• _What this task involves_: Look for "helical" in the records and copy every line that has it.

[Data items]
*** Block opens ***

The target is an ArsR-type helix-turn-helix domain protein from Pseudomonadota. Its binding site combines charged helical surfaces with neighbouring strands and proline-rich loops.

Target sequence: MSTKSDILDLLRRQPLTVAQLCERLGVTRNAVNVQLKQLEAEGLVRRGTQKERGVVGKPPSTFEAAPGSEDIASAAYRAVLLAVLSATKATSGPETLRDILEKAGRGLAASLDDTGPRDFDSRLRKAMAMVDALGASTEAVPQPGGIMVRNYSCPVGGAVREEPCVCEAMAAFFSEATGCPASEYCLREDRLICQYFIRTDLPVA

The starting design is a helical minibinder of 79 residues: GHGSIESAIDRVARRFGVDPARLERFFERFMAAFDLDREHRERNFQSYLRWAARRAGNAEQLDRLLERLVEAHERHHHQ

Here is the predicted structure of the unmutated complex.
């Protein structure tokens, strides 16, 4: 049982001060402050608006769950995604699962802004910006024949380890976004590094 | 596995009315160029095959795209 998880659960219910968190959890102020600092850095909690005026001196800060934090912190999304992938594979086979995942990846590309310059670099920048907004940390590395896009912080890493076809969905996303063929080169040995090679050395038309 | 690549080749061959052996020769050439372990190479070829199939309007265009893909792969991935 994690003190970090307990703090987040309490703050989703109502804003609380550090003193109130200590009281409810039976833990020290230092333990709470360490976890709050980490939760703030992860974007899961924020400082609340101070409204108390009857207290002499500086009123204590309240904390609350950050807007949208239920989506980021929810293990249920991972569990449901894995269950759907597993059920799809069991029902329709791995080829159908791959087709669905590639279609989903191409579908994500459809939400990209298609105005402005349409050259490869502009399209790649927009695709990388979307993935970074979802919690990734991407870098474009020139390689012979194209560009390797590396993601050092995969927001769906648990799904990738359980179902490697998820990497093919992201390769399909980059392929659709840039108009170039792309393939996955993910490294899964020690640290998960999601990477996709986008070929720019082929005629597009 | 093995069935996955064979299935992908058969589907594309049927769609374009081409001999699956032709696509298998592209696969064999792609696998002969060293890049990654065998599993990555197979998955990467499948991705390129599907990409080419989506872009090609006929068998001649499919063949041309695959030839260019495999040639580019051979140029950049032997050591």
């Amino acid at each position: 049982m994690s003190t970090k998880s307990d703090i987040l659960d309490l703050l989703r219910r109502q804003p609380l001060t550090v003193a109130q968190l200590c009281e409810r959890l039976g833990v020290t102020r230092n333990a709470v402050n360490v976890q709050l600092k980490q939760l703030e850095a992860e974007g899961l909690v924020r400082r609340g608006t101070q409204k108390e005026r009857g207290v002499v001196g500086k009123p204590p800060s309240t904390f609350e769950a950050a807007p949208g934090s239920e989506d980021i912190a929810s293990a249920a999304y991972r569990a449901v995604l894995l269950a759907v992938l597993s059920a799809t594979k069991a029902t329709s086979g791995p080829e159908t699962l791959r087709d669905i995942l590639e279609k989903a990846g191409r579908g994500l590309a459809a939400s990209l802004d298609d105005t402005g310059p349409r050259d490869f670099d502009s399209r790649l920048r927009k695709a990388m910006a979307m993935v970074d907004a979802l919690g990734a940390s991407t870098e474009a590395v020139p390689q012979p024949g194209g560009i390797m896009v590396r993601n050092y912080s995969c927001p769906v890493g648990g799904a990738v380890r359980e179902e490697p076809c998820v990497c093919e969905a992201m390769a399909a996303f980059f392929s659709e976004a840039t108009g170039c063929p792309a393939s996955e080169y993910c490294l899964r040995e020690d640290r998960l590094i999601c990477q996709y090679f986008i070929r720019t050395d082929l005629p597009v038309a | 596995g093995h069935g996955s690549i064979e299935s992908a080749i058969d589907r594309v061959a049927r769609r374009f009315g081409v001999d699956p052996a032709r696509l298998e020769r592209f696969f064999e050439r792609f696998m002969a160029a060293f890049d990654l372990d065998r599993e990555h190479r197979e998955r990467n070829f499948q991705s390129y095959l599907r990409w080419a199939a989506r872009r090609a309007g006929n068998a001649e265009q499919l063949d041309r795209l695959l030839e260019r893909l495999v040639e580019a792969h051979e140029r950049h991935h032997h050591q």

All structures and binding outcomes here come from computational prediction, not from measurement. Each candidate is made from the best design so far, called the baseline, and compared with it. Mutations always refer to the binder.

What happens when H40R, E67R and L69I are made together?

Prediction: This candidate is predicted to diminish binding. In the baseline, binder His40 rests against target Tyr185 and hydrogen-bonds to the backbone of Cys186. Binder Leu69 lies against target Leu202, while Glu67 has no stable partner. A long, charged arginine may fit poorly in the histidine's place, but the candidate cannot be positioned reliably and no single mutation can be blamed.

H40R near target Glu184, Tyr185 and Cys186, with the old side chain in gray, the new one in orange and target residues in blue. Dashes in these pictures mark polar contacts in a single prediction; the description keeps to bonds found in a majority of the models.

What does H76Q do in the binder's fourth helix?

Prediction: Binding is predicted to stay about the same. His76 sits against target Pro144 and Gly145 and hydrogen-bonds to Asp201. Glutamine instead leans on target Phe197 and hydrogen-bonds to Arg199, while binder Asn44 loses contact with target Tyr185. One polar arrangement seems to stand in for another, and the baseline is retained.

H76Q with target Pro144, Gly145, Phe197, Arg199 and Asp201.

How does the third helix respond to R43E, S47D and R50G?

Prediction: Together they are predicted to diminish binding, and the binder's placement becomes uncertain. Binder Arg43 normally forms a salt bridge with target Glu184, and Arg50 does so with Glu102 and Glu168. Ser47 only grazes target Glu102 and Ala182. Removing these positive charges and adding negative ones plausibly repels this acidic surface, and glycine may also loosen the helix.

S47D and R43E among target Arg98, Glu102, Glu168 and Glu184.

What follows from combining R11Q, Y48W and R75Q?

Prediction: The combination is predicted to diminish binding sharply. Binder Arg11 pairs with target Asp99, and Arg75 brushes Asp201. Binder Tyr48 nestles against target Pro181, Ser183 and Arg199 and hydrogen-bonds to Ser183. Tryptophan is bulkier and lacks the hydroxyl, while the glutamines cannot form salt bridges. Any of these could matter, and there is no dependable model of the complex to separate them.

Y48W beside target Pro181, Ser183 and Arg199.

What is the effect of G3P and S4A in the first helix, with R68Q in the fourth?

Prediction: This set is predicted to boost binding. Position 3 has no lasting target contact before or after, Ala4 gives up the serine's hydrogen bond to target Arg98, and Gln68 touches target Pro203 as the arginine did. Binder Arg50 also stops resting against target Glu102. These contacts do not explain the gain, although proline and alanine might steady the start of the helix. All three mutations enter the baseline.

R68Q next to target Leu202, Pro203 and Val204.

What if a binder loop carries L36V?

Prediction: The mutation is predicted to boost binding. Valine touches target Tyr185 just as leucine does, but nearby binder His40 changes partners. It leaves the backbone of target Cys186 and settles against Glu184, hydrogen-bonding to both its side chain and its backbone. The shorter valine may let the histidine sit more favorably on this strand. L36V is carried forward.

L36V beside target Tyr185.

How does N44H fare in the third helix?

*** Block closes ***

• _Task result_:
The target is an ArsR-type helix-turn-helix domain protein from Pseudomonadota. Its binding site combines charged helical surfaces with neighbouring strands and proline-rich loops.
The starting design is a helical minibinder of 79 residues: GHGSIESAIDRVARRFGVDPARLERFFERFMAAFDLDREHRERNFQSYLRWAARRAGNAEQLDRLLERLVEAHERHHHQ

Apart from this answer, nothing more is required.